_Try it_. Return, unaltered, every line from the beginning of the material below up to and including the one with "The target is ThiS".

_Data provided_.

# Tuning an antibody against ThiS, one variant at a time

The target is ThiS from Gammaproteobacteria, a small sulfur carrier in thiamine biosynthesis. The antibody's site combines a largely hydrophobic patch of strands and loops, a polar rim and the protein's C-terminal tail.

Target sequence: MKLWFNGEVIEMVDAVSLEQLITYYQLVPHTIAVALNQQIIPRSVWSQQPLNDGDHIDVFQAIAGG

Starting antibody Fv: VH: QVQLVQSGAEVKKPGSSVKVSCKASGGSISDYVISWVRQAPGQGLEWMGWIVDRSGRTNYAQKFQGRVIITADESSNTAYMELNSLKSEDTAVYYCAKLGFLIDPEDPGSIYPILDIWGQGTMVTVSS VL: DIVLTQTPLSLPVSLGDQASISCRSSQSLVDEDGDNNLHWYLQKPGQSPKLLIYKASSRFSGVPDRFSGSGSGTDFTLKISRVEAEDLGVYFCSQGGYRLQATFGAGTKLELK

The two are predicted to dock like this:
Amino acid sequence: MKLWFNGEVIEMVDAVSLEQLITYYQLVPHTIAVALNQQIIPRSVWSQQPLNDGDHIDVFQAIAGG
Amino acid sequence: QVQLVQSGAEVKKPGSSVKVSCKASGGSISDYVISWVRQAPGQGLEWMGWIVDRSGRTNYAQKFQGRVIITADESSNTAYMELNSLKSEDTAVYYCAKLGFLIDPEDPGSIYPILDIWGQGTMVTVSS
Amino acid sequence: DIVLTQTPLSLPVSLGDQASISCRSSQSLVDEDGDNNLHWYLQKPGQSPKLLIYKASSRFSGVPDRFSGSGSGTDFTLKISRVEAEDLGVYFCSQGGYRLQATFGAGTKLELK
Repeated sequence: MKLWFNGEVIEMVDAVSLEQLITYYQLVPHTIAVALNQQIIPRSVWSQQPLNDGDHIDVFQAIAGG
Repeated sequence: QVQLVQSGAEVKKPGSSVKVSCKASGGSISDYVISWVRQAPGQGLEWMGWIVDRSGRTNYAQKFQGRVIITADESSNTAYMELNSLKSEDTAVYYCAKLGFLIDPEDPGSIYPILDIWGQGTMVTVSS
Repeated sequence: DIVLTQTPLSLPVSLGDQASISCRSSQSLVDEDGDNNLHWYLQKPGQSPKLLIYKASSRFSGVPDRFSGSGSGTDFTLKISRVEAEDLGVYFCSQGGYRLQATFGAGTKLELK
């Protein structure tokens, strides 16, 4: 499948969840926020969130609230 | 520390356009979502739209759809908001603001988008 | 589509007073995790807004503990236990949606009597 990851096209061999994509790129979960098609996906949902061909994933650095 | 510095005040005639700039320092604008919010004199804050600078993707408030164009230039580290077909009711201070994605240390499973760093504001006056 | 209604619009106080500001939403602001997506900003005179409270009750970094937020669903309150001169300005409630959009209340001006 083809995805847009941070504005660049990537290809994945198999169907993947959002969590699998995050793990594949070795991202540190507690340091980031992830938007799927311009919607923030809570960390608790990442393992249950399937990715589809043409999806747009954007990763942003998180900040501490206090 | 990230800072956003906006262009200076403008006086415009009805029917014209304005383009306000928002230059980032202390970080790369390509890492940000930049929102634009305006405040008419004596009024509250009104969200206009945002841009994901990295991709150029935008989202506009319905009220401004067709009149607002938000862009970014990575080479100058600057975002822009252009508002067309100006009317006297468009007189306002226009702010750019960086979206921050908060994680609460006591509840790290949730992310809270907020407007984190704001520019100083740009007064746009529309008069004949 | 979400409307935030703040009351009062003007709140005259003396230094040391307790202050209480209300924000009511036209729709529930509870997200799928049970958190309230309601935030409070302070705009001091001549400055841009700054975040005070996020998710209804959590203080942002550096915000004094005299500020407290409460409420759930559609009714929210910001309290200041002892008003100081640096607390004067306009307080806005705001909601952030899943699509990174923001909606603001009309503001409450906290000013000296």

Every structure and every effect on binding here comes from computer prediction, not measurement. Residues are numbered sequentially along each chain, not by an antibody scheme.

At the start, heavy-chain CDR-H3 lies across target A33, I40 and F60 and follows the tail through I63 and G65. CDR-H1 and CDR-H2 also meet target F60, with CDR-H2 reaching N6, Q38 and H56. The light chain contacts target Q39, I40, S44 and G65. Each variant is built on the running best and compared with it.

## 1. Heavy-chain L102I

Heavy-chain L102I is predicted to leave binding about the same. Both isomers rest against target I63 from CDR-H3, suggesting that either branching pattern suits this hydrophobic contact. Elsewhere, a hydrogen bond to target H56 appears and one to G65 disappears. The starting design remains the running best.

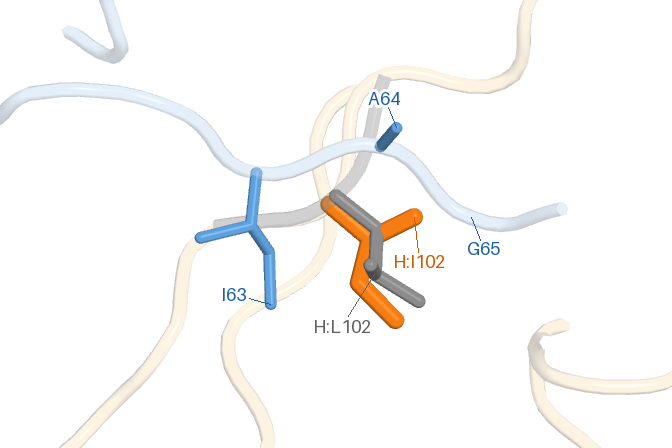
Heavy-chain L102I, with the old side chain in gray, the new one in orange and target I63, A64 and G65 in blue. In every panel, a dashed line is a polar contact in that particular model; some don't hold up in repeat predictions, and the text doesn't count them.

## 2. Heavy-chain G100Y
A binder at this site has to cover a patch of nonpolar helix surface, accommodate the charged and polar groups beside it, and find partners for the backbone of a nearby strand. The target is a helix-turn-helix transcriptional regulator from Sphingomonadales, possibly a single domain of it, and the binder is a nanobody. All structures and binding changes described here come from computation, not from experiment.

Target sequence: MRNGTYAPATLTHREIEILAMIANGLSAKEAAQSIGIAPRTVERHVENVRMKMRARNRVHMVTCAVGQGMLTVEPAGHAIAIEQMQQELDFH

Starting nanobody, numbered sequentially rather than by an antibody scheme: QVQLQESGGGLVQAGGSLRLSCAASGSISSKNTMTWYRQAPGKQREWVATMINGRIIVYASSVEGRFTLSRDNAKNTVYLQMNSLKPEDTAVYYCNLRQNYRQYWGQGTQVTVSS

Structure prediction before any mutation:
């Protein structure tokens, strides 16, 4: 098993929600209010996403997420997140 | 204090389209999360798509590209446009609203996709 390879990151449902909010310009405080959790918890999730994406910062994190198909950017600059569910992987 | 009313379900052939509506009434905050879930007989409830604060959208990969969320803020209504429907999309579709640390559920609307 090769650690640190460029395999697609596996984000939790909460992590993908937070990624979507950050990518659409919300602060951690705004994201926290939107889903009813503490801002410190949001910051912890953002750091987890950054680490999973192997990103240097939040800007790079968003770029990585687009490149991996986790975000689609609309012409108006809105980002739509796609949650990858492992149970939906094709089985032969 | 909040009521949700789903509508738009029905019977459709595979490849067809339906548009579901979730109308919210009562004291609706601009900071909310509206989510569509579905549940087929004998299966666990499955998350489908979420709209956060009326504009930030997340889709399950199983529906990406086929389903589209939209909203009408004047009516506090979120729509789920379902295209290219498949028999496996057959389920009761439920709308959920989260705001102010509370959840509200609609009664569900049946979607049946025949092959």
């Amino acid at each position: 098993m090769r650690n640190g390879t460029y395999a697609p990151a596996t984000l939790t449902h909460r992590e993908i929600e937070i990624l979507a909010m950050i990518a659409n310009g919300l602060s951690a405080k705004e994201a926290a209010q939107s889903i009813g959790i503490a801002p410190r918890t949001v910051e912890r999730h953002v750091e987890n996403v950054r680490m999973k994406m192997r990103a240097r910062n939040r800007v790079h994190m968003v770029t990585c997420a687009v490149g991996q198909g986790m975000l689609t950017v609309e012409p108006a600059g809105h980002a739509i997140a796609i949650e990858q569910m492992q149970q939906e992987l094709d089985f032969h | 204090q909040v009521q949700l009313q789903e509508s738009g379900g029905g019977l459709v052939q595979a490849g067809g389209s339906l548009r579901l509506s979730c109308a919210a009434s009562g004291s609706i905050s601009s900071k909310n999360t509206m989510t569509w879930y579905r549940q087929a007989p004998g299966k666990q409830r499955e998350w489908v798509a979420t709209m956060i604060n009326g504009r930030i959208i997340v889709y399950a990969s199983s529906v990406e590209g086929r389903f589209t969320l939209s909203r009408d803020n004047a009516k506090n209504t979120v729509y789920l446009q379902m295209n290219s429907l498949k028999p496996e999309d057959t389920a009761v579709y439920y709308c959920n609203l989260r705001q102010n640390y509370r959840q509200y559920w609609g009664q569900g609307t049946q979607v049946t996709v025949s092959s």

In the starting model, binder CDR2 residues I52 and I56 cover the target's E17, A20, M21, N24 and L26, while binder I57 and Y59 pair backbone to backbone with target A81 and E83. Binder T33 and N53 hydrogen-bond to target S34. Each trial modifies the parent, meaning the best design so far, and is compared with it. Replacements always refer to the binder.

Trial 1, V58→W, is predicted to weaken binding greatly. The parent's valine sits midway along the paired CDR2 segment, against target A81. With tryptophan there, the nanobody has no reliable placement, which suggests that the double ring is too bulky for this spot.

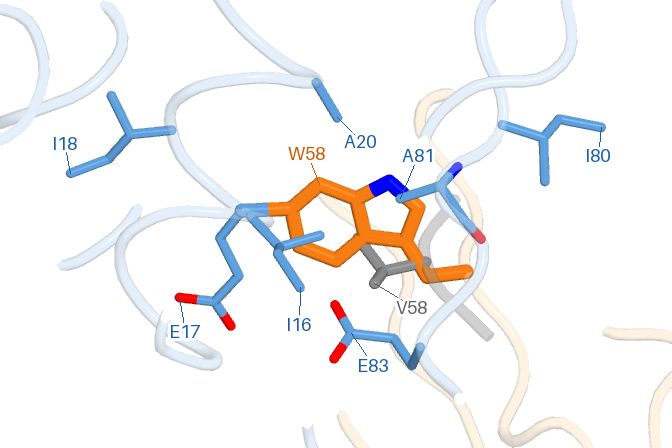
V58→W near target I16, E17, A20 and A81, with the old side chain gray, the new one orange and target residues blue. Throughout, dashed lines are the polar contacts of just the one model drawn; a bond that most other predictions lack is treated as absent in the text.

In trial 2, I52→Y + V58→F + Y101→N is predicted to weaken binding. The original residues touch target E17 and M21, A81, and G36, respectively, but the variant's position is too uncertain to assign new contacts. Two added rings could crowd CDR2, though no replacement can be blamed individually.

_Answer to this task_.
# Tuning an antibody against ThiS, one variant at a time

The target is ThiS from Gammaproteobacteria, a small sulfur carrier in thiamine biosynthesis. The antibody's site combines a largely hydrophobic patch of strands and loops, a polar rim and the protein's C-terminal tail.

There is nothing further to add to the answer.